Eduarda Chacon Rosas integra o Comitê de Estudos de Direito Processual Empresarial e Novas Tecnologias do IASP. Humberto Chiesi Filho coordena o comitê voltado a Direito Processual Empresarial e ADRs, enquanto Cruz e Tucci é professor titular de Direito Processual Civil da Faculdade de Direito da USP e tem entre suas áreas de atuação o estudo dos conflitos e das formas de prevenção e solução.
A discussão deverá abordar os efeitos da IA sobre a prestação jurisdicional e sobre a própria atividade empresarial: automação de tarefas, tratamento de dados, eficiência, riscos decisórios e os limites da utilização de ferramentas tecnológicas quando estão em jogo direitos, garantias processuais e decisões que podem produzir impacto econômico relevante.
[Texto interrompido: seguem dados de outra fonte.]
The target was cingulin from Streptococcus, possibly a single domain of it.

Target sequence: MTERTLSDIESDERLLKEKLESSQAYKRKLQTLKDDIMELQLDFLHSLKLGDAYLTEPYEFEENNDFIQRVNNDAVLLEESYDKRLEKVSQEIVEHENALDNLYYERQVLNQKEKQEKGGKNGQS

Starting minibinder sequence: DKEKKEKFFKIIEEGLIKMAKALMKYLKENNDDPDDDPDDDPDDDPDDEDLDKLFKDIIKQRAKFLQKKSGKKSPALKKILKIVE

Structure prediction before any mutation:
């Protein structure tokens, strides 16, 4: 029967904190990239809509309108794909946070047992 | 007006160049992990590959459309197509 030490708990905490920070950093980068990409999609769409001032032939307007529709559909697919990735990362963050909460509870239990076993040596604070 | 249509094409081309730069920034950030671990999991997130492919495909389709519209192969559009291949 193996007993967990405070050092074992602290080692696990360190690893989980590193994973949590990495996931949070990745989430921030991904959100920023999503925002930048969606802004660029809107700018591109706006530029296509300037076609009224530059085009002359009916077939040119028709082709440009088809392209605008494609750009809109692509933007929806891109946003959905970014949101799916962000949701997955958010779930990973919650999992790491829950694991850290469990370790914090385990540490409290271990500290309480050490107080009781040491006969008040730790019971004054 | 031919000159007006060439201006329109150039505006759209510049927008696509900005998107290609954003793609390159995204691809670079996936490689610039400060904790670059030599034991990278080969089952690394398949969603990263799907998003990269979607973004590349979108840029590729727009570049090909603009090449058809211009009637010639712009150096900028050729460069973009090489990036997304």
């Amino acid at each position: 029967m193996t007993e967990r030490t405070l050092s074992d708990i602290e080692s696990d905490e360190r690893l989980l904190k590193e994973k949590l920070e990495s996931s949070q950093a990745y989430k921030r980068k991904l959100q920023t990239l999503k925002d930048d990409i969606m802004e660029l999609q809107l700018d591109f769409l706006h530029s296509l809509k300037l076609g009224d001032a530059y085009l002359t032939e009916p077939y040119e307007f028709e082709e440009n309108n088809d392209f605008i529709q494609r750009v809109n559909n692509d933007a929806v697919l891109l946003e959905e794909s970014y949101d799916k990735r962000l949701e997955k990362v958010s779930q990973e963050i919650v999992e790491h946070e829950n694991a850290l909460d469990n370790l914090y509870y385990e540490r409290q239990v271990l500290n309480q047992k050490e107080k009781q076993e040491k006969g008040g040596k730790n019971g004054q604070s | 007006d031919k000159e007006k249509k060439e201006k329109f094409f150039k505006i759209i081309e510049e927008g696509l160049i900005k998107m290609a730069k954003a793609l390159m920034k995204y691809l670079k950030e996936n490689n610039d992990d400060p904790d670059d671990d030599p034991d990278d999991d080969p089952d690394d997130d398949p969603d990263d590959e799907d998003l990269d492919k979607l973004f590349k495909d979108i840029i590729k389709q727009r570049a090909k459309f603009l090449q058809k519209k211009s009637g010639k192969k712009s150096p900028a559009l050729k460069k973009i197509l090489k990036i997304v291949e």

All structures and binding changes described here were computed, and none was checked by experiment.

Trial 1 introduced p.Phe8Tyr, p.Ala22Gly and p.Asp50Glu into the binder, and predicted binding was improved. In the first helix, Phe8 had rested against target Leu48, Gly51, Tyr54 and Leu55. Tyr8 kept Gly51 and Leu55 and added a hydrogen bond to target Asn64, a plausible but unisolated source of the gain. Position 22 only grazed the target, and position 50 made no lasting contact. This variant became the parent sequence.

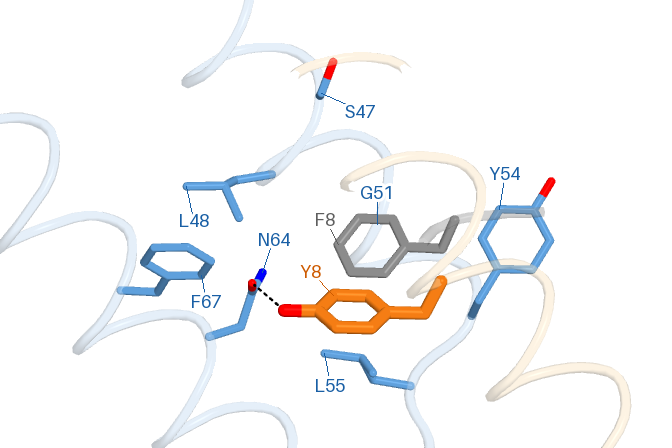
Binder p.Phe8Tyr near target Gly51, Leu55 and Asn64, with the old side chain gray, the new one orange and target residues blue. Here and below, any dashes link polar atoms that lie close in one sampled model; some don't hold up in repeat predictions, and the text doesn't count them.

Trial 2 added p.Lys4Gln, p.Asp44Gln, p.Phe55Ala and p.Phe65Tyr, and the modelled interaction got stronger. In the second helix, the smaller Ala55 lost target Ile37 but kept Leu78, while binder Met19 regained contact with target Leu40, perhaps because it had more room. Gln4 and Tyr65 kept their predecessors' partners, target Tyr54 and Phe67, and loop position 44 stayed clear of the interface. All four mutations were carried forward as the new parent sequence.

Em debate anterior do IASP, especialistas já destacaram a necessidade de conciliar o uso da IA com os princípios de efetividade, eficiência e responsabilidade judicial.
Na sequência, Flavio Galdino, Elias Marques de Medeiros Neto e Antonio Notariano, com mediação de Carol Pastri, discutirão "Insolvência, empresas e Judiciário". O tema toca diretamente a sobrevivência de negócios, a preservação de ativos, os interesses de credores e trabalhadores e a capacidade de uma recuperação judicial produzir resultados economicamente sustentáveis.
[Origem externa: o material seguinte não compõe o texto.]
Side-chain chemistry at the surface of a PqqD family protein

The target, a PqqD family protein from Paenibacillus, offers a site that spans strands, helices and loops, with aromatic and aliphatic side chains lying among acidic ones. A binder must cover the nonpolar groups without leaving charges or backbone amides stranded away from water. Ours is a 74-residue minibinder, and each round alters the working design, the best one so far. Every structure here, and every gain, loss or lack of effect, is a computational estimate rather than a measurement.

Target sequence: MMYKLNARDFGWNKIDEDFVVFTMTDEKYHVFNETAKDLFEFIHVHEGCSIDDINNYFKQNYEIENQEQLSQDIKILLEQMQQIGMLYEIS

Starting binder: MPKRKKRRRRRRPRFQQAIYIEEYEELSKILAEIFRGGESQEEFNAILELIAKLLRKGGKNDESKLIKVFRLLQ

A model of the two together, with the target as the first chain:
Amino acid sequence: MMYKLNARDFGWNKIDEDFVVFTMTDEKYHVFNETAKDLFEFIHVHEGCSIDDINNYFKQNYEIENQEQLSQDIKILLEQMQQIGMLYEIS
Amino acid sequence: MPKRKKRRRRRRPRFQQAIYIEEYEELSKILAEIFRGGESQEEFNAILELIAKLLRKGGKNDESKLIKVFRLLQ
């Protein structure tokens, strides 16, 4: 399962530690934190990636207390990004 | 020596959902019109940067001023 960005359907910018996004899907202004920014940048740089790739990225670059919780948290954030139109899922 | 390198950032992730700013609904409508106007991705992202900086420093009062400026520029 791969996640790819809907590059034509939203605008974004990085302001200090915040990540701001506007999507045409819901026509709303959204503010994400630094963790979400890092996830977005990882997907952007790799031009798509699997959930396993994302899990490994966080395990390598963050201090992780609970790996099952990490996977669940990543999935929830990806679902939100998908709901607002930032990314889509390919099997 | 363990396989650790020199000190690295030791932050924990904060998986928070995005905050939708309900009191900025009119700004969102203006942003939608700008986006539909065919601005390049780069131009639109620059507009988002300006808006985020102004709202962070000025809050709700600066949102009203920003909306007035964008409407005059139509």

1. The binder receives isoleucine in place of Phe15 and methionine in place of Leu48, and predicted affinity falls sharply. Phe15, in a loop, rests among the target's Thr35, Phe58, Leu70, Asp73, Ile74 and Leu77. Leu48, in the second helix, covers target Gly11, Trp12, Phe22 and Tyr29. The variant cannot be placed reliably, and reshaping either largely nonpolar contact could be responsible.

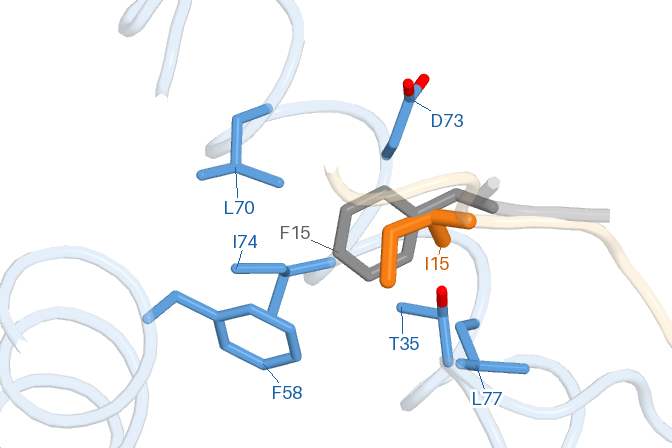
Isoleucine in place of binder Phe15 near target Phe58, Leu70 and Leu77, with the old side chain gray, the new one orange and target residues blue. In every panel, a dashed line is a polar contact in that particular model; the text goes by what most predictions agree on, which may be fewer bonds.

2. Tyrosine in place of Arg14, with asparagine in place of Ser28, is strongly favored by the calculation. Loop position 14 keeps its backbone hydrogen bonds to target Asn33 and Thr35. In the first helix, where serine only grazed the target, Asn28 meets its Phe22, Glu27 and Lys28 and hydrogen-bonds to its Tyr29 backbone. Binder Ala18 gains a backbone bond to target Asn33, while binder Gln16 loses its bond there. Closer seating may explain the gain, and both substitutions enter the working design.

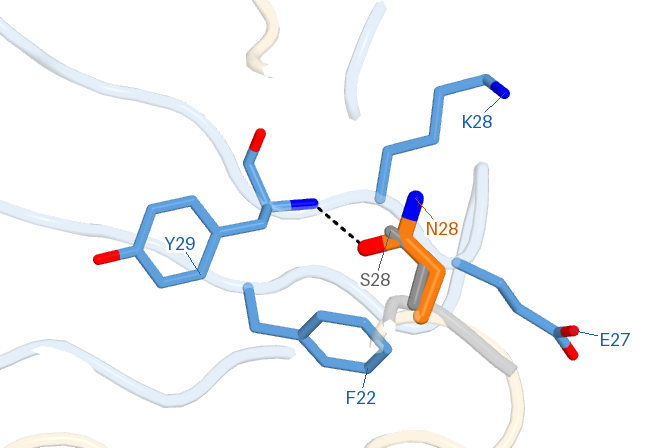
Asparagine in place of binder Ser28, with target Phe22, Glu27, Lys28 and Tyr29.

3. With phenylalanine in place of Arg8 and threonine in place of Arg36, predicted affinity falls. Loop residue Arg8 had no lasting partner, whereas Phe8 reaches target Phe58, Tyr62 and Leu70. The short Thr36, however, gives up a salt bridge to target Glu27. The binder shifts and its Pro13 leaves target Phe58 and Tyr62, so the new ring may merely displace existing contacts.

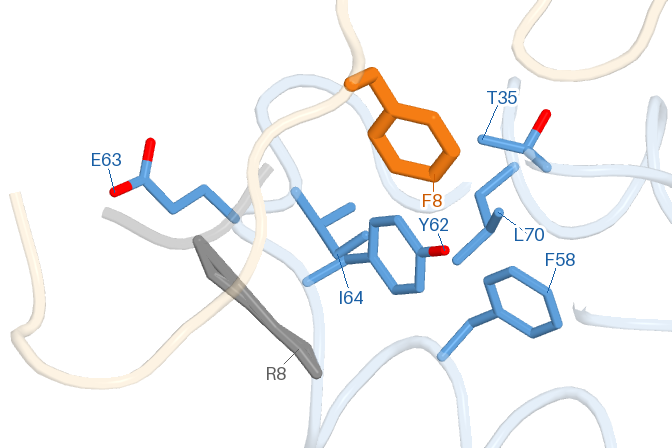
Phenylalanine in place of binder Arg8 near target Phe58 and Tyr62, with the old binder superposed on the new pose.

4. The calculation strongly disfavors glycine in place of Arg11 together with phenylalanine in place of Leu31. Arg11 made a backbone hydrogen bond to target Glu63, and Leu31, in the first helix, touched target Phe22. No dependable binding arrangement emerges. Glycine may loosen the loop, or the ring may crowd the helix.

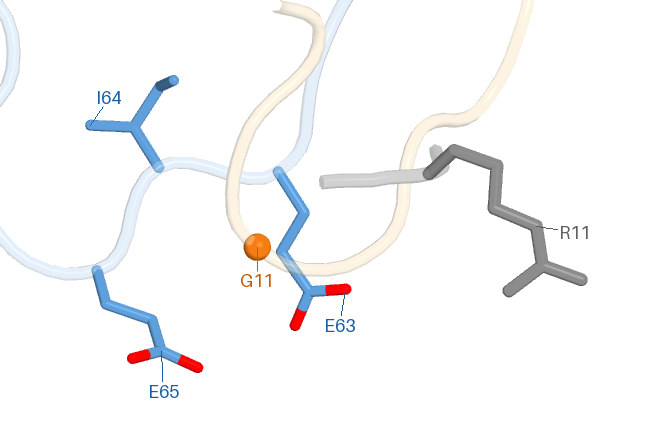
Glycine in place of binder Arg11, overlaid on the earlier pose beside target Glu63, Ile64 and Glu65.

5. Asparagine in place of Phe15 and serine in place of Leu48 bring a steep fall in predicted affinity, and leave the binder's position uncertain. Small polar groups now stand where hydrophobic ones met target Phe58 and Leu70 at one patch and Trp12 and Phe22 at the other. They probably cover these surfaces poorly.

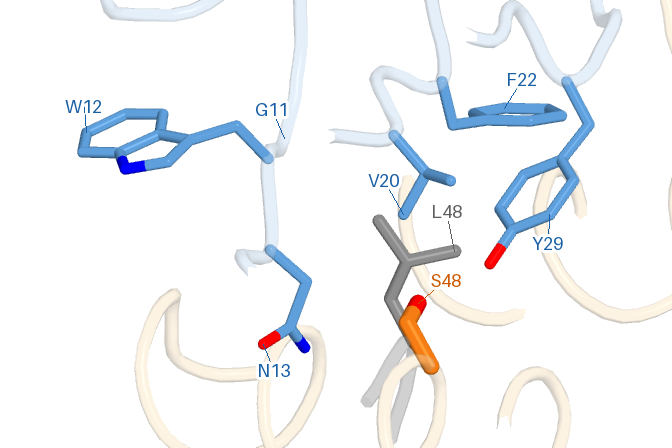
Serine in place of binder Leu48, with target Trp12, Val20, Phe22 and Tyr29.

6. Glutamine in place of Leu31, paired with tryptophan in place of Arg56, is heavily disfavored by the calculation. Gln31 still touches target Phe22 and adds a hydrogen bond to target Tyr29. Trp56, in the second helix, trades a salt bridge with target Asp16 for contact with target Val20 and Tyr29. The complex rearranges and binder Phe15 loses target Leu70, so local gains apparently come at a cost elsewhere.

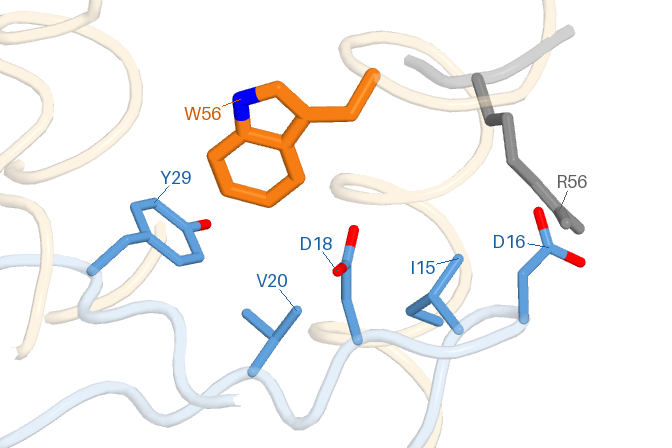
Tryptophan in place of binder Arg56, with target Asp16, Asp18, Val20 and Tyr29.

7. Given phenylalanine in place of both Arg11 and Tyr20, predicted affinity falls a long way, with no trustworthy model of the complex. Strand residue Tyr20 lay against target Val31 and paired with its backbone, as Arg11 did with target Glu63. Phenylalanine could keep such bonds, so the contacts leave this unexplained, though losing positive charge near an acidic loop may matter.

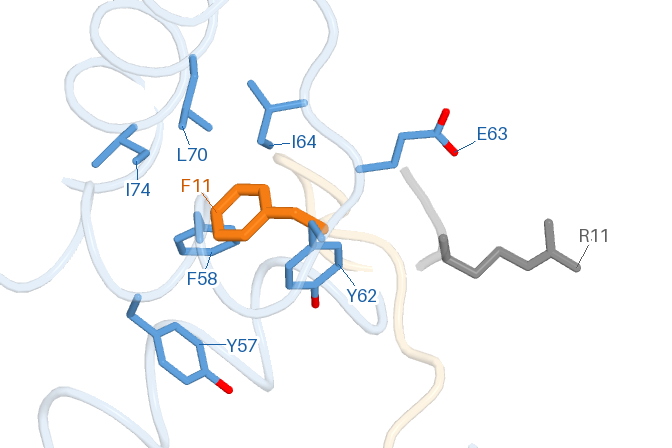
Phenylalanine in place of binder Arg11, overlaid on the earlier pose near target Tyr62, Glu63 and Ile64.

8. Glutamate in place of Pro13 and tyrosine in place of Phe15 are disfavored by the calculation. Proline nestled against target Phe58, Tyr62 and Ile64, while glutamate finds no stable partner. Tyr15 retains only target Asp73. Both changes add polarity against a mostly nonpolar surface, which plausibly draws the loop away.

Galdino tem atuação acadêmica e profissional concentrada em contencioso e insolvência e, em 2026, participou de obra dedicada às interfaces entre Direito Societário e Direito da Insolvência.
Tribunais superiores e provas
O painel "Empresas e Tribunais Superiores", com Claudia Schwerz, Bruno Fuga e André Pagani, e mediação de Berenice Magri, levará a discussão para o papel das Cortes Superiores na formação de entendimentos capazes de conferir — ou retirar — previsibilidade das relações empresariais.
André Pagani é é vice-presidente da Comissão de Processo Empresarial do IASP enquanto Claudia Schwerz preside a Comissão de Direito Processual Civil da entidade.
Já o painel "Provas, Empresas e Judiciário", com Rodrigo Broglia Mendes e Fabiano Carvalho, sob mediação de Márcia Dinamarco, discutirá um dos pontos mais sensíveis dos litígios empresariais: a produção, obtenção e avaliação da prova.
Broglia Mendes é professor de Direito Comercial da Faculdade de Direito da USP e atua, entre outros temas, em contratos empresariais e títulos de crédito. É autor de estudos sobre empresas, contratos, recuperação judicial e relações entre Direito Empresarial e Judiciário. Fabiano Carvalho, por sua vez, coordena no IASP o Comitê de Estudos de Direito Processual Empresarial e Execuções.
Judiciário: primeira porta?
Outro ponto de interesse direto para empresários e departamentos jurídicos será o painel "Empresas e Soluções de Disputas: Judiciário como a melhor porta?", com Wanessa Françolin, Roberto Campos e Mariana Santiago, mediado por Maria Pia de Orleans e Bragança.
A discussão coloca em questão a escolha da via mais eficiente para solucionar conflitos empresariais: processo judicial, arbitragem, mediação, negociação ou outros mecanismos adequados de resolução de disputas.
A própria composição do painel reúne especialistas vinculados ao estudo de métodos adequados de solução de conflitos, Direito Empresarial e processo. Wanessa Françolin integra a Comissão de Processo Empresarial e Mariana Ribeiro Santiago coordena no IASP o comitê dedicado às relações entre processo empresarial e Direito Empresarial.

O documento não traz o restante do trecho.